先不说这个贼到底有多笨。明明要纵火却特地跳到二楼,还不小心烧到自己。丢下了刀,还在地上打滚,这些证据正好和洛雅的口供吻合。

虽然案件还有种种不符常理的疑点,但铁证表明:詹姆斯当晚确实闯入了我家,无论如何他都逃不了指控。

治安局已经登出了詹姆斯·克拉克的通缉令,贴在狮王之傲旅店的大门口。底下的罪名除了“纵火”和“非法入侵”外,还有“诈骗、偷窃、抢劫、绑架”等,一个比一个严重,看来是新账旧账一起算。

这样一个集多罪名为一身的逃犯还能大摇大摆地在人流量众多的狮王之傲旅店里随意出没,我猜这张通缉令的本事会大于治安局本身。

我的房子虽然失火,但所幸当晚是暴雨天气,再加上消防车及时赶到,所以没有受到致命挫伤,装修后还能住人。

我把纵火案告诉了杜兰特,他立马就联系了装修公司。这个混蛋也就只有在后勤方面有所用处了。
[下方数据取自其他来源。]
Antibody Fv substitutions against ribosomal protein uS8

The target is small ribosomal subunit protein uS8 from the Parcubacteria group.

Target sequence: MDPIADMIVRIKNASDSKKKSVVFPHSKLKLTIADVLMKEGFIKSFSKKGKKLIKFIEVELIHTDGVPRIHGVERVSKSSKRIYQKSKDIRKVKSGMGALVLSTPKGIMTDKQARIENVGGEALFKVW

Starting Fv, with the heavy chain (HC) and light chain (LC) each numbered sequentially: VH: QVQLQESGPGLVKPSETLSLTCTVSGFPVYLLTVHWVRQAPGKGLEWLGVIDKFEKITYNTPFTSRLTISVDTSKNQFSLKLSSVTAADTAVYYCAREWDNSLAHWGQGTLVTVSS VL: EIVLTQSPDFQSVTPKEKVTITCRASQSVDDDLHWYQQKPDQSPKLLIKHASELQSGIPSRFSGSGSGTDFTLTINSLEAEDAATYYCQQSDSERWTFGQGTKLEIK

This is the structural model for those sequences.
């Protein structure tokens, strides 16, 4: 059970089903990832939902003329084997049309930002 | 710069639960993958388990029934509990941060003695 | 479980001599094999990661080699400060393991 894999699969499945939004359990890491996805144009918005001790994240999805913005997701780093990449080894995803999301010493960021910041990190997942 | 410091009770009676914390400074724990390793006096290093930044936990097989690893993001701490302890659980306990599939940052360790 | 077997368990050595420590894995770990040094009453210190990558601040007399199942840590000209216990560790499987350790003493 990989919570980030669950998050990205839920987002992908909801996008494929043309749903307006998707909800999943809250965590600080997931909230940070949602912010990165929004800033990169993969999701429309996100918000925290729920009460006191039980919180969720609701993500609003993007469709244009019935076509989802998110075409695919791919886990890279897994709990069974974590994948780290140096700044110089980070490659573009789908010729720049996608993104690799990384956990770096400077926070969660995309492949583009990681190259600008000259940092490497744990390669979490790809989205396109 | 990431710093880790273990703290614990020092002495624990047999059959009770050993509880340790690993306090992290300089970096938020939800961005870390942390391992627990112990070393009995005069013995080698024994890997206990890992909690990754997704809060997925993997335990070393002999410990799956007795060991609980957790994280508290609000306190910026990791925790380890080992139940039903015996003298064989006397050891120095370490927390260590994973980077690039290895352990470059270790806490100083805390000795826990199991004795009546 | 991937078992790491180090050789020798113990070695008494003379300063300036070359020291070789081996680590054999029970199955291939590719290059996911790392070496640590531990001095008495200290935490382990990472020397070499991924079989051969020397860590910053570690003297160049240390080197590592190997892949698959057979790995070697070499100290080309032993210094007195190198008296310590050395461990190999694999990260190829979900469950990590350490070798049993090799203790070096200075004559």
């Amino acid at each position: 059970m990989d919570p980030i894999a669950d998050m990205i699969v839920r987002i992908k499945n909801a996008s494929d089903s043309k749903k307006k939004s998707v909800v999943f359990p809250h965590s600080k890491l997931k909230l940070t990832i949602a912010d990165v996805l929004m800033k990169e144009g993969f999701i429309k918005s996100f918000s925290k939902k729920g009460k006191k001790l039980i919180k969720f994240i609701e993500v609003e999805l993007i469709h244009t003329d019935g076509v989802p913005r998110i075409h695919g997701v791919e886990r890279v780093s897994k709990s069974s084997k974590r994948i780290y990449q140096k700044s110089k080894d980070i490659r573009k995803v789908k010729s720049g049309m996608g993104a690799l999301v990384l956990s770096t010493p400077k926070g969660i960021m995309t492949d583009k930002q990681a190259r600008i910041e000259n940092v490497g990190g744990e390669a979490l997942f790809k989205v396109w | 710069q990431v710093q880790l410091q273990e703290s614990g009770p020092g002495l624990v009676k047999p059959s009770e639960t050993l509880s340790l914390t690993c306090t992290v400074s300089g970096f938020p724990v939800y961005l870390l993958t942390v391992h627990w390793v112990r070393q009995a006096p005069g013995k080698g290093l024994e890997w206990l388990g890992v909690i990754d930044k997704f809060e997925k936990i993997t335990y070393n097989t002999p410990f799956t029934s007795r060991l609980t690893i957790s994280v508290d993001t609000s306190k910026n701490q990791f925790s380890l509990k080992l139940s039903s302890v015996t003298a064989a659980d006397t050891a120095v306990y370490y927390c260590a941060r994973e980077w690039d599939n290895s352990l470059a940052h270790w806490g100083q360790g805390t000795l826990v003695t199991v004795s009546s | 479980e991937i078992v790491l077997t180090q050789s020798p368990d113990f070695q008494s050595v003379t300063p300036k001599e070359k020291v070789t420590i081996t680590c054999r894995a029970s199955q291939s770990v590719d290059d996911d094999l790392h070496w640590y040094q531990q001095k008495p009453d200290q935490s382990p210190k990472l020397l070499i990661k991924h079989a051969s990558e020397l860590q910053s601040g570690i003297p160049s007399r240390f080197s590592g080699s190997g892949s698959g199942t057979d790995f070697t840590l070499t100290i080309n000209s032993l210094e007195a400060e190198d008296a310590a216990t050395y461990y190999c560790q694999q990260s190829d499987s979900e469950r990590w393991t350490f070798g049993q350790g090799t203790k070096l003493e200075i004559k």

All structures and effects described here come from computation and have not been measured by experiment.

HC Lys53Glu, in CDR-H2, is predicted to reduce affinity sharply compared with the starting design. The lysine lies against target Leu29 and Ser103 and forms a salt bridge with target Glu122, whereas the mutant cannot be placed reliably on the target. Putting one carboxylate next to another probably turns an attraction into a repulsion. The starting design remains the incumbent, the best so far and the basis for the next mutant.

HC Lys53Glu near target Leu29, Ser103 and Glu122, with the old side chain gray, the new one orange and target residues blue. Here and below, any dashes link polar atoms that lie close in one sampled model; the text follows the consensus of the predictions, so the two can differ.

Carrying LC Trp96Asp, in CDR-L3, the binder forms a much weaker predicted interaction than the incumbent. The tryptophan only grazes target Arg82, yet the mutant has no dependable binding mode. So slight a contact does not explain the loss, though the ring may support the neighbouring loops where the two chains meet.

不过现在房子显然是不能住人的,在这期间我和洛雅将搬到狮王之傲旅店投宿。

大火烧去了我家里仅剩的10金存款。当晚才刚获得的金腰带也消失得无影无踪,不知道是怎么弄丢的,也许是在雷雨中奔跑的时候,又也许是冲进房子接洛雅的时候,反正就是不见了。总而言之,我一无所有了。
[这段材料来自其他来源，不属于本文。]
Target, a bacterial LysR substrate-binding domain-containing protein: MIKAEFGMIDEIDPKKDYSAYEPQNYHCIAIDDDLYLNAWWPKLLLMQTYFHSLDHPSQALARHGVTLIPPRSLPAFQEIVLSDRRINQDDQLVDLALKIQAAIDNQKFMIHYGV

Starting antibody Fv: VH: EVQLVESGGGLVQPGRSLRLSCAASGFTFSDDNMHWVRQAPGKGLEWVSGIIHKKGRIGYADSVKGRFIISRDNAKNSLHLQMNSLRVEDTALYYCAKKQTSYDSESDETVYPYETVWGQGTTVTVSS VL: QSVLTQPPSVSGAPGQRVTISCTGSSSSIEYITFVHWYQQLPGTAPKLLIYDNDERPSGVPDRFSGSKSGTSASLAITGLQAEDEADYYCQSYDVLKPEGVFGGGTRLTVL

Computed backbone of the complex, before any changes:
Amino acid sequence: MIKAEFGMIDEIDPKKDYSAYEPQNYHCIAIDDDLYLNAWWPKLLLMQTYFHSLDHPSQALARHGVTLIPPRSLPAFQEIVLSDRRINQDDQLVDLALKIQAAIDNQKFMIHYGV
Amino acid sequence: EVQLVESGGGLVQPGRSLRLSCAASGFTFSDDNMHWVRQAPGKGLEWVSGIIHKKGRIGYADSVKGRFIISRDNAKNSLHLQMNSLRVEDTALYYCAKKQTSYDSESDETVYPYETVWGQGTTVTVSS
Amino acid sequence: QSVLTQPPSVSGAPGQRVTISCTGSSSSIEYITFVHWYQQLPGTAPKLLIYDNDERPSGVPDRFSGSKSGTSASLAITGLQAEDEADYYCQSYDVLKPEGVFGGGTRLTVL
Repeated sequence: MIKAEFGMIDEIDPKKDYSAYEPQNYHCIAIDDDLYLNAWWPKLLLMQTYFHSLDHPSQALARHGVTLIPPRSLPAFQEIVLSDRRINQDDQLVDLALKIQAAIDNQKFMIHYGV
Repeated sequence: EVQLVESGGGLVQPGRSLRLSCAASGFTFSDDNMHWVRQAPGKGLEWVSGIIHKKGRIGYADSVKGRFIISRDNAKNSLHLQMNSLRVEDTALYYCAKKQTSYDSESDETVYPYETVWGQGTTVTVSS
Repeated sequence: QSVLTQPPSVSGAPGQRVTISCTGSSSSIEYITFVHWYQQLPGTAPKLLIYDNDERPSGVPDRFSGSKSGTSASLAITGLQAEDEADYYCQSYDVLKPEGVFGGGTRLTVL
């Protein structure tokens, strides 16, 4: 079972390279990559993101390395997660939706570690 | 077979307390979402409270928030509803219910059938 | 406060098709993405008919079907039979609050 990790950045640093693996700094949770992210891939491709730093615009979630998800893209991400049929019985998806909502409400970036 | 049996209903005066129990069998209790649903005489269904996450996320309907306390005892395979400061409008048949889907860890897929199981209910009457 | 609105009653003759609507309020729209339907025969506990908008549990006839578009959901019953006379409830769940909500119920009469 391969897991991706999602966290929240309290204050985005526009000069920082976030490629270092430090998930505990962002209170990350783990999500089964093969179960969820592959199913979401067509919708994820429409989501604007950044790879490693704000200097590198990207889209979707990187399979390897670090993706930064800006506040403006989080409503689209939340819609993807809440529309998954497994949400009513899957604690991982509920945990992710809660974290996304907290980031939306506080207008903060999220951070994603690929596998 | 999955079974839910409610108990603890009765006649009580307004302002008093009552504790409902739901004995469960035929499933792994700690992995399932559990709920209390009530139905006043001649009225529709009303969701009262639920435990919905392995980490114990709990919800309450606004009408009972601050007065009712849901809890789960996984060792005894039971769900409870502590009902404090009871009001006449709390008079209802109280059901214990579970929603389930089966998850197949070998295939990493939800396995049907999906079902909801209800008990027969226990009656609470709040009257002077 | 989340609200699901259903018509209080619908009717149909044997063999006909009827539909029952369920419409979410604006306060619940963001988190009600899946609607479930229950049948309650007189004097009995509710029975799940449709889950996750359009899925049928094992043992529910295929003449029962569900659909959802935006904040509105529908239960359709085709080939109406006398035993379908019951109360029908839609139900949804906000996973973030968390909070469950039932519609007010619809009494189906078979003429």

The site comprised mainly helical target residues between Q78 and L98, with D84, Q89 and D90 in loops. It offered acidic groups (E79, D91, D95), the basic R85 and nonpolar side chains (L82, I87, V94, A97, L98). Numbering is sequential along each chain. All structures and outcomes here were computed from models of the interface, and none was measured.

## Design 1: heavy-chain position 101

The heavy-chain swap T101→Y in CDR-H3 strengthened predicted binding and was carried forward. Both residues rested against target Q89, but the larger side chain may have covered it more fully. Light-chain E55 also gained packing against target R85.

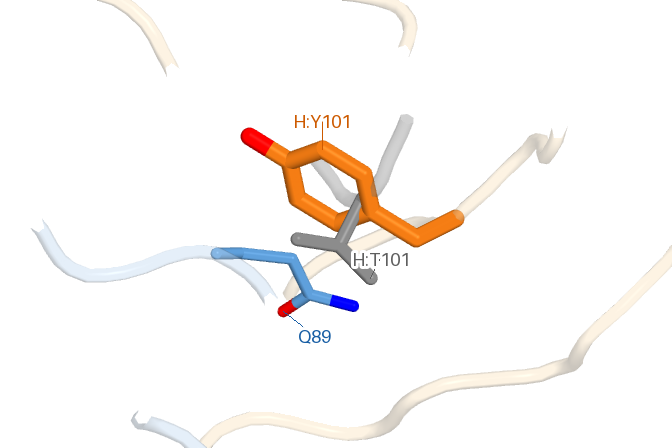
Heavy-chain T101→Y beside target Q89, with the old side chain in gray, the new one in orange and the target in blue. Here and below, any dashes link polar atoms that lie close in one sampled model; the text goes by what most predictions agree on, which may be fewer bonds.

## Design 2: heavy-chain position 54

好在鲍勃老板很会送人情,我们兄妹在旅馆的吃住他都不收一分钱。

即使是我这样厚脸皮的“野狗”也不会就这么心安理得地在旅店里白吃白住。我只得更高效率地工作还人情。

我甚至不希望詹姆斯过早落网。他的言而无信应该为我做出赔偿才对,悬赏金只能让给我一个人才对。

2

某天下午我工作完回到旅店。通常这里在午后都会比较冷清,但今天不一样。在旅店外头都能听见里头的喧哗声。
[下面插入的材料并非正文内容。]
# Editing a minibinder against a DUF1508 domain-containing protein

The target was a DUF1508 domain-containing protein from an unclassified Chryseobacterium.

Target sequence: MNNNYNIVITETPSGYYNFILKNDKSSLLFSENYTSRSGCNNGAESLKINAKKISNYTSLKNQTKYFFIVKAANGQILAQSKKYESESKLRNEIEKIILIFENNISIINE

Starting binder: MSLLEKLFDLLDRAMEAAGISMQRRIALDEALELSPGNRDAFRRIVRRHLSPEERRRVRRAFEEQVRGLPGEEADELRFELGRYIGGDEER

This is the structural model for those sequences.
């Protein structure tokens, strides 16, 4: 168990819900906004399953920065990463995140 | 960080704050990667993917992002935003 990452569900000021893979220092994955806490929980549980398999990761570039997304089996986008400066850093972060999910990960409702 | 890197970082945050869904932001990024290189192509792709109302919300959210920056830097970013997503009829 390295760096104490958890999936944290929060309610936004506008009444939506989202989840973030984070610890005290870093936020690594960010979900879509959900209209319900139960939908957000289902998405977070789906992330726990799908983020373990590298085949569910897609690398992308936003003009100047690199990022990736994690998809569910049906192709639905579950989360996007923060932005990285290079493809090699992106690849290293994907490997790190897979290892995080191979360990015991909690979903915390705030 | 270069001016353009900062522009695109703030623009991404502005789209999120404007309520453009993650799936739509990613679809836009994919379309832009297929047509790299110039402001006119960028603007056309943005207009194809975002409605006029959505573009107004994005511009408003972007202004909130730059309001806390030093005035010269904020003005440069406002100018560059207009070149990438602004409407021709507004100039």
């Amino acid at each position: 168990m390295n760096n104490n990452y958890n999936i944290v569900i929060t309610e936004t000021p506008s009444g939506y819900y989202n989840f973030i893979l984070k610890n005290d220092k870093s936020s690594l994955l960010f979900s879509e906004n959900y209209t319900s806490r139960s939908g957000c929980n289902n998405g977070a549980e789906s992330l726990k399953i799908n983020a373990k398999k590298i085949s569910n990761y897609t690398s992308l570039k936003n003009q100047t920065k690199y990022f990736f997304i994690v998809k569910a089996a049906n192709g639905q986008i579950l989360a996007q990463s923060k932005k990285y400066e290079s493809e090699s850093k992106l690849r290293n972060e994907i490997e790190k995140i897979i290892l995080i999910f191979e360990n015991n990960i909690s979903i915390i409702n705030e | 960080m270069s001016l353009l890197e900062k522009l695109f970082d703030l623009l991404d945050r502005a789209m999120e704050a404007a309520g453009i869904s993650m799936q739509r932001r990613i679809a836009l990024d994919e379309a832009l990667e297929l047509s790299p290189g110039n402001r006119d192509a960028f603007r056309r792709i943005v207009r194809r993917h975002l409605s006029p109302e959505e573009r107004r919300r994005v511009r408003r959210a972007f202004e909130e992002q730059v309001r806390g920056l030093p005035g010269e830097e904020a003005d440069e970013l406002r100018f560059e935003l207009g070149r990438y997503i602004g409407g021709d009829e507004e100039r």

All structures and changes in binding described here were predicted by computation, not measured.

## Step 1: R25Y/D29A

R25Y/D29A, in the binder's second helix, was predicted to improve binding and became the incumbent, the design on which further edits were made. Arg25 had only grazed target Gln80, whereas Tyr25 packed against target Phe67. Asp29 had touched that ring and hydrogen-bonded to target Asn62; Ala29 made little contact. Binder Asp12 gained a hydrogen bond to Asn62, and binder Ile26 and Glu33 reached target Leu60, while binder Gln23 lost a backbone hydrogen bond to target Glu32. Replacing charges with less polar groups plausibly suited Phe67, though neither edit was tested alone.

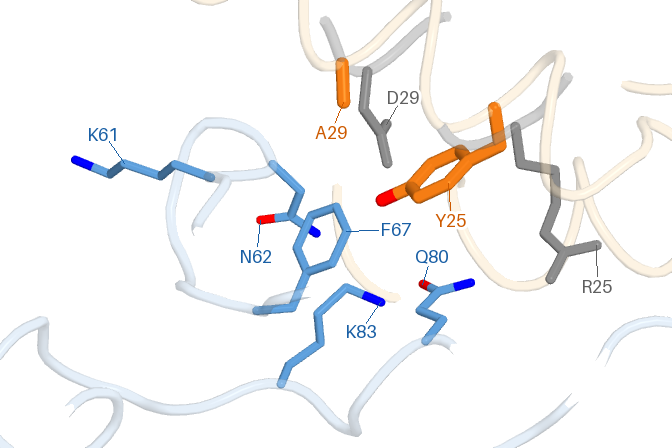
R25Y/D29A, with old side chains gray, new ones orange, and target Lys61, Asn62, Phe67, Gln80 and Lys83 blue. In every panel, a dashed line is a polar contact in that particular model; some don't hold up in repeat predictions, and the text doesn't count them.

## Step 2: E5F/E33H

每一个座位上都有人,不过都是站着的。目光汇集在同一个方向。我也不由自主地看向了那边。那的确是个引人瞩目的家伙——一头黑石兽人。这个外地来的东西体型比当地的老头老太大了四五圈,在人类的旅店里自然格外显眼。他正在和一只绿色的狼头地精掰手腕。地精身材矮,没有那么显眼,不过我认得出他就是脱离了席尔本三人小队的亨利。

就连鲍勃老板也暂时放下了旅店的事务,颇有兴趣地看着比赛。安妮和洛雅站在一起。安妮见了我,向我招手。

“这是在干嘛?”我问。

“你看嘛,在掰手腕比赛。”

“这有什么好比的?”

“当然值得比了!你看这肌肉……”

安妮的声音小到只有我们两个才听得清。她双手捂嘴,脸已变得透红,目不转睛地盯着兽人。

她喜欢这种类型的?一坨肌肉怪人?

那匹莫西干头的兽人有一双发着熔光的眼睛,活像一大块烧着的木炭。穿着背心,露出了他那硕大的肩膀,犹如两颗大肉丸。下面接着手臂,驮着大块大块的肉,还冒起了青筋。不过全都是黑的,像是烧焦了,完全激不起……食欲。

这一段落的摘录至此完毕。